## MATERIAL PROVIDED
*** Begin section ***

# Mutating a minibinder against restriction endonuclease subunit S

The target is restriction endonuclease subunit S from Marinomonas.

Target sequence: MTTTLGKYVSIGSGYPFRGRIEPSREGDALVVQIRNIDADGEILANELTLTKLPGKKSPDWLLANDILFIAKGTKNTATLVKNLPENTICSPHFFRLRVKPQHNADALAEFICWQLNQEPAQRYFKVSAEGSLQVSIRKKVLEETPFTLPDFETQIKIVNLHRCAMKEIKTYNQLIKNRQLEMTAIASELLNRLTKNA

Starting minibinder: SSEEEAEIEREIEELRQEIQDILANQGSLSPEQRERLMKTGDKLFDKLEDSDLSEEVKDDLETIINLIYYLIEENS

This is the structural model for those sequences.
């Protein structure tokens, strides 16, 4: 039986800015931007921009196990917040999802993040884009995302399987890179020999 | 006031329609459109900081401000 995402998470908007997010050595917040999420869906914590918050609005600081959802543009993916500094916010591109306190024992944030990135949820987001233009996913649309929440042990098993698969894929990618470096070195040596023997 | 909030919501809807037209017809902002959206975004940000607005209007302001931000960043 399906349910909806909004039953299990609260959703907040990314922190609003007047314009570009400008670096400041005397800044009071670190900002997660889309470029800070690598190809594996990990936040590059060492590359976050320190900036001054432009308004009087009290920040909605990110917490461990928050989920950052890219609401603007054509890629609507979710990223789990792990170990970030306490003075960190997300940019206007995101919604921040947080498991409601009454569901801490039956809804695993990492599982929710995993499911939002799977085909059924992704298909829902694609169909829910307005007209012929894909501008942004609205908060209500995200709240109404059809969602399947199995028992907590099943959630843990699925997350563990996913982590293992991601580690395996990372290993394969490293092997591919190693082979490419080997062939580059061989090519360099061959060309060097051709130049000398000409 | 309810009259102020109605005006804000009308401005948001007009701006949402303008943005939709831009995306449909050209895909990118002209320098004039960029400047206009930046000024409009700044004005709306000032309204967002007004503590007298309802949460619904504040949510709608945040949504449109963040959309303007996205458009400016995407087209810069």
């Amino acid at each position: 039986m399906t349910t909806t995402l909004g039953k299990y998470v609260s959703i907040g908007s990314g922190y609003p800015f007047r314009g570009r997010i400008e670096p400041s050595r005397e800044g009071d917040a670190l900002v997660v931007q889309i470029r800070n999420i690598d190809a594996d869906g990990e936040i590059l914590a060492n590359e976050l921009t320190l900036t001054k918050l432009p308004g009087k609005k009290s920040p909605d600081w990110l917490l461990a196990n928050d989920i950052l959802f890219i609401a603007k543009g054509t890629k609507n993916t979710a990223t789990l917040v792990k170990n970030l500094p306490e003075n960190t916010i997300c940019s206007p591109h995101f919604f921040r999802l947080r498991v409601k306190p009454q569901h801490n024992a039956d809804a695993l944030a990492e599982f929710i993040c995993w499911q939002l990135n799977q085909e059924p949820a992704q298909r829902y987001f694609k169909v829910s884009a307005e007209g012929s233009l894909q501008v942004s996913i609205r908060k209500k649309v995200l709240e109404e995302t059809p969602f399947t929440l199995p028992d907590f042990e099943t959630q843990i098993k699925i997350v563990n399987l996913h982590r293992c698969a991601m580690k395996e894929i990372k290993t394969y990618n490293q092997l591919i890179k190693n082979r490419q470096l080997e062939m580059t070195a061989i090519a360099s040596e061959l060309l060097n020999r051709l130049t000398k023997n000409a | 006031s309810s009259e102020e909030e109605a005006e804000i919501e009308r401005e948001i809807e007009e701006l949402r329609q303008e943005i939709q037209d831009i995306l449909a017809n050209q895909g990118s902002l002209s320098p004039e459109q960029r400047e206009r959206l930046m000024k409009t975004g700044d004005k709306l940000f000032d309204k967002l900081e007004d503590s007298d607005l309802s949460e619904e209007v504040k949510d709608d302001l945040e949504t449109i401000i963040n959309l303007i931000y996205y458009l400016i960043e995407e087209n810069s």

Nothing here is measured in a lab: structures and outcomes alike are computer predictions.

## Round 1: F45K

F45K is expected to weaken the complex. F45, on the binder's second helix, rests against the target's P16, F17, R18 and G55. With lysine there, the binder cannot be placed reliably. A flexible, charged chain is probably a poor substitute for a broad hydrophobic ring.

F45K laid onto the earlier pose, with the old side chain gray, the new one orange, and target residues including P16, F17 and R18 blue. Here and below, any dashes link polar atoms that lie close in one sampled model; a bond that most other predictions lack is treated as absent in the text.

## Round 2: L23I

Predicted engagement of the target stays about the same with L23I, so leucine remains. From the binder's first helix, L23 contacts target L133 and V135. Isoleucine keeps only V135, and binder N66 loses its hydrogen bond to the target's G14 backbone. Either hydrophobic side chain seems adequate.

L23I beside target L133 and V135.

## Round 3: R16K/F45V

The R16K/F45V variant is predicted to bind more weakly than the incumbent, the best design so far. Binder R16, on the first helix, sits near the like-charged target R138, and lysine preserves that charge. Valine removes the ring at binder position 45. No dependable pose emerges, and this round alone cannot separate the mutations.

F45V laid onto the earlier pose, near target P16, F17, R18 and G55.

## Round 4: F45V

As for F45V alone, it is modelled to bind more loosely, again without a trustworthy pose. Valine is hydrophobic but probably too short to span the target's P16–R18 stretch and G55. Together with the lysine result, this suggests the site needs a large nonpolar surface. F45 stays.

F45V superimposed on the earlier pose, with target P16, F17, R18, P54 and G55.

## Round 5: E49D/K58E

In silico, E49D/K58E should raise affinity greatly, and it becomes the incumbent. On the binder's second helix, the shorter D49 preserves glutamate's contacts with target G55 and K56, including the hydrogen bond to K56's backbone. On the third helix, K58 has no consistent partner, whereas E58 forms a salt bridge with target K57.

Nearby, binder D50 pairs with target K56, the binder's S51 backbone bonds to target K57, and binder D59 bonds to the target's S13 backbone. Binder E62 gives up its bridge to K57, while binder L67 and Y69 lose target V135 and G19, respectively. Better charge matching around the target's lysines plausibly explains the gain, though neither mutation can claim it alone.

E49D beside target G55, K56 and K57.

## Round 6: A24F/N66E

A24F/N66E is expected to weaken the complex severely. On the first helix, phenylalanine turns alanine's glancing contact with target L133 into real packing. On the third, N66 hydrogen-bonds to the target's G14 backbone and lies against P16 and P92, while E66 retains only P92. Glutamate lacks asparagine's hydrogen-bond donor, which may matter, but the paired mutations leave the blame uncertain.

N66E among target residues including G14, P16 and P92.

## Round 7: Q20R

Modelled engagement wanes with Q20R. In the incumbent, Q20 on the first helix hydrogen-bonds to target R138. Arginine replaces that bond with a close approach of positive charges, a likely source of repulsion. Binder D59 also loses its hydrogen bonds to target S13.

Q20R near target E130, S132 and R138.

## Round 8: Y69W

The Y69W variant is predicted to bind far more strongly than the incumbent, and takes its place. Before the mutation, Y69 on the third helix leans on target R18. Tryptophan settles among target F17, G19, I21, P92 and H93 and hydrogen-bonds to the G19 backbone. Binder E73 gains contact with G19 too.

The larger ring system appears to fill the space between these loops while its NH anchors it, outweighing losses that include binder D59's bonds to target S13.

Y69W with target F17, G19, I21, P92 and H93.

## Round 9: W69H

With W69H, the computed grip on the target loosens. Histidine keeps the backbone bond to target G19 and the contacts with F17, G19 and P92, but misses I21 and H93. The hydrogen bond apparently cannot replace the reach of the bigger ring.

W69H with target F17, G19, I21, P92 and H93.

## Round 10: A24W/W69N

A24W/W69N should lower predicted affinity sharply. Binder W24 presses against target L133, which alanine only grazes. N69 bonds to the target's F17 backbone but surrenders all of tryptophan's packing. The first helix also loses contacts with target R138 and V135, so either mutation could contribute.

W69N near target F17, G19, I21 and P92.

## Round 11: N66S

*** End section ***
*** Begin section ***

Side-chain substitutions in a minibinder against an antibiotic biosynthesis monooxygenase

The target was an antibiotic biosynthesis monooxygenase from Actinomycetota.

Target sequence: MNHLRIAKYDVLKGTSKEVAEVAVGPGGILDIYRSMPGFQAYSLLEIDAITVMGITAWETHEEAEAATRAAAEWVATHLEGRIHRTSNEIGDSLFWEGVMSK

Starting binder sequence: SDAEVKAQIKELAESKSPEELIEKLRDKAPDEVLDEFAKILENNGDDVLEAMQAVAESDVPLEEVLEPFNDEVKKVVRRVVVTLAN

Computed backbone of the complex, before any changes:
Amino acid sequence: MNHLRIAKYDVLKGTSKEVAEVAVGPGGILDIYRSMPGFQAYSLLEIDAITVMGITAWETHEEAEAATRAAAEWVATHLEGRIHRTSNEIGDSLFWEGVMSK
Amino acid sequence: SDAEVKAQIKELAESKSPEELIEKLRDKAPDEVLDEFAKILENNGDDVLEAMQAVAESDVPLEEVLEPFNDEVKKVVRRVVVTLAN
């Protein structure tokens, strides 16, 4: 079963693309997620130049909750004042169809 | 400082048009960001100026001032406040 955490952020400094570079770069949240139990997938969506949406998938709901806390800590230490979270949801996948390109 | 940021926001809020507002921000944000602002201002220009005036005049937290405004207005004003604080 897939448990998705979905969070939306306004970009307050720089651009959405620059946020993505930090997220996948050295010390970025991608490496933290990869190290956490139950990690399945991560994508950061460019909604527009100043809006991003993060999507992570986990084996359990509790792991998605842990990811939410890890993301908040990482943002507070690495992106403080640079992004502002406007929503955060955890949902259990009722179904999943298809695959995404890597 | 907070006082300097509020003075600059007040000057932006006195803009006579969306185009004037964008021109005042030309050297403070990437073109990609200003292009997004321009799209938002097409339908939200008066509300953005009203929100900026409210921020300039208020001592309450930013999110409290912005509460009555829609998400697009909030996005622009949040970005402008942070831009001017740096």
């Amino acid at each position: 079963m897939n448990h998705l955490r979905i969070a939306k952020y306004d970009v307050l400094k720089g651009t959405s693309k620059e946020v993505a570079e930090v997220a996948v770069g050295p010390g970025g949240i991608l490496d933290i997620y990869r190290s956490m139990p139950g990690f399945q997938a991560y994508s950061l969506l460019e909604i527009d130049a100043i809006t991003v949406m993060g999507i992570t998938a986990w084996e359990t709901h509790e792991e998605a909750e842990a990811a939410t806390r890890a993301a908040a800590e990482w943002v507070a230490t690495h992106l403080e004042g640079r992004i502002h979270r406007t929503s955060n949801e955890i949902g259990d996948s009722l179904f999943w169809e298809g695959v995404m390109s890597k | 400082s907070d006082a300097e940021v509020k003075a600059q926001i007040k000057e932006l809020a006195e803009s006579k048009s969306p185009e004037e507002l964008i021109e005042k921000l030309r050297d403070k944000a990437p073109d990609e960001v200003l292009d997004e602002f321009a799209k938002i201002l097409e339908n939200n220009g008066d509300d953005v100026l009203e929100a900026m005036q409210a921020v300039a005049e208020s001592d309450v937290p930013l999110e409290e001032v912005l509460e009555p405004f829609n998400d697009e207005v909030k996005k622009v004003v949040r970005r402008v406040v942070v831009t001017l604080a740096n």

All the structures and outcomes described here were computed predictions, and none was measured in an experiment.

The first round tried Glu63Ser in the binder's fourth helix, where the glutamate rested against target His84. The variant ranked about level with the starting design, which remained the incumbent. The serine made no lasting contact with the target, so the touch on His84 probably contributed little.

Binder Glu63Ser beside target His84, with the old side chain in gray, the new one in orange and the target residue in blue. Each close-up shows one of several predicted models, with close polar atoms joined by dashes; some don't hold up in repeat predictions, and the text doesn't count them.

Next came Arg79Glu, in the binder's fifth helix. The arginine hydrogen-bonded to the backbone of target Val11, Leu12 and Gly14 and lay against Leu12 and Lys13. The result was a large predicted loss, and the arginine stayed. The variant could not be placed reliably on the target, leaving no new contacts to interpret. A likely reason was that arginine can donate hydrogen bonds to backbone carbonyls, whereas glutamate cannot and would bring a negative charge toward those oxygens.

*** End section ***
*** Begin section ***

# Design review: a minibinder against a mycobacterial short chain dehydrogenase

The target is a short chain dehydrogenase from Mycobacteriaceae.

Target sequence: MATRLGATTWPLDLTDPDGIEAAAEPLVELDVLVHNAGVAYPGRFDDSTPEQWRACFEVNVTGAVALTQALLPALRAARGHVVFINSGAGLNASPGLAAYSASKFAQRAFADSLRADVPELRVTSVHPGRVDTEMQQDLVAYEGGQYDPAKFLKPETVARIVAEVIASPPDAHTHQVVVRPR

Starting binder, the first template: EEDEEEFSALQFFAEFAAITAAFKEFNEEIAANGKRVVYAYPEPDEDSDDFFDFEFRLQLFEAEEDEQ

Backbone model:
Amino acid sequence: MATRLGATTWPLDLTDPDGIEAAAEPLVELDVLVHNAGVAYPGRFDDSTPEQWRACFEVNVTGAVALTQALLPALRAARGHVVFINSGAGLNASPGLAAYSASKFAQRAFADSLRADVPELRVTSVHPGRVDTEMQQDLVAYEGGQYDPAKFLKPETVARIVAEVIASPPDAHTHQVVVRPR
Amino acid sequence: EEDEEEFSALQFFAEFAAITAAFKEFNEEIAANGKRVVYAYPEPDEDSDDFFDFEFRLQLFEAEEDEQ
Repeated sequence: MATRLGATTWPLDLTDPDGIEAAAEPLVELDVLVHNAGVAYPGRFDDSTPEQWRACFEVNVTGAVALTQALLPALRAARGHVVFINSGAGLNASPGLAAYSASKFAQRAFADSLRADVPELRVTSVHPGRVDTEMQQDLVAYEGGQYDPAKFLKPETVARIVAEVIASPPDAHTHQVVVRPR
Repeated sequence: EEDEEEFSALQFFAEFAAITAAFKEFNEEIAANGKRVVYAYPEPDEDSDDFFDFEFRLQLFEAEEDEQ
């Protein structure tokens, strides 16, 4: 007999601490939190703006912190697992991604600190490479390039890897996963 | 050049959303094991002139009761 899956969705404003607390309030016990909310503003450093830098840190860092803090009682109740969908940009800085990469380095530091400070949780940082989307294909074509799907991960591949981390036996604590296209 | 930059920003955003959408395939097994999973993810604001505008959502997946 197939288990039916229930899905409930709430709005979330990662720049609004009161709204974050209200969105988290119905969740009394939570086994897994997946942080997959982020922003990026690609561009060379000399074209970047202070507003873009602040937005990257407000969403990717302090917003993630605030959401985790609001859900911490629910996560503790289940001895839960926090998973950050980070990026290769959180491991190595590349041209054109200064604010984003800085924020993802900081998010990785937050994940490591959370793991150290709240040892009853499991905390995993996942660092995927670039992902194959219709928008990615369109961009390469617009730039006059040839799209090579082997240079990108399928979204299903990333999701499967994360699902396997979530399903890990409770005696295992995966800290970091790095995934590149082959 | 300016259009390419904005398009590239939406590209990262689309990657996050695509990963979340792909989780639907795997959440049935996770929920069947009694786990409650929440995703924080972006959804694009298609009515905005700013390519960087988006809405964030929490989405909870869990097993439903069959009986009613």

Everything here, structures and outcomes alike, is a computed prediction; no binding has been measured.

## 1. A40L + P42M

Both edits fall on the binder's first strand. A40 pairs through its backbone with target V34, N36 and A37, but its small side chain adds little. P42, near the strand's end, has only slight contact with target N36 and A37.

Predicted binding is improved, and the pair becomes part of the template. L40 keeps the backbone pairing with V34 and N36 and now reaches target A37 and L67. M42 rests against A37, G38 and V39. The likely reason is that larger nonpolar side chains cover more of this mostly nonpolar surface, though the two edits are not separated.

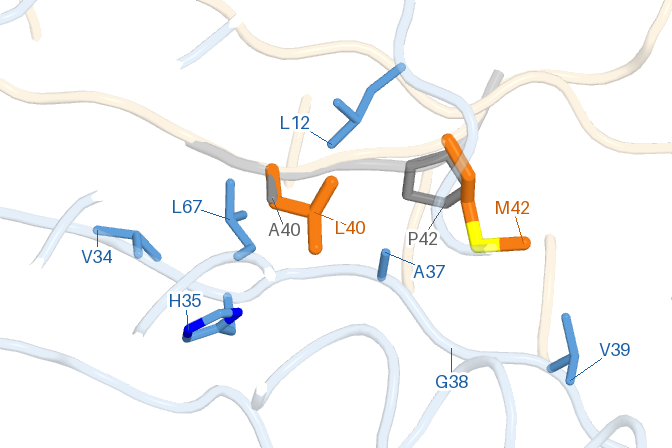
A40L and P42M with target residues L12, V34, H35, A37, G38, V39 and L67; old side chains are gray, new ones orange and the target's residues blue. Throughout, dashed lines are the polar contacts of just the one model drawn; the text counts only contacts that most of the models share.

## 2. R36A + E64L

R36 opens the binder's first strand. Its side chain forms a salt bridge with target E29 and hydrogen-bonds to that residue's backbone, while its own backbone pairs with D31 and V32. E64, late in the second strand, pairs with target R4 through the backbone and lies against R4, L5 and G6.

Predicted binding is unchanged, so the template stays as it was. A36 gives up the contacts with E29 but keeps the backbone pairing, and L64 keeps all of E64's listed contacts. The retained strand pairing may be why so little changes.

*** End section ***

Tell how many lines in the material contain the word "variant". Only the number is wanted.

## REPLY
4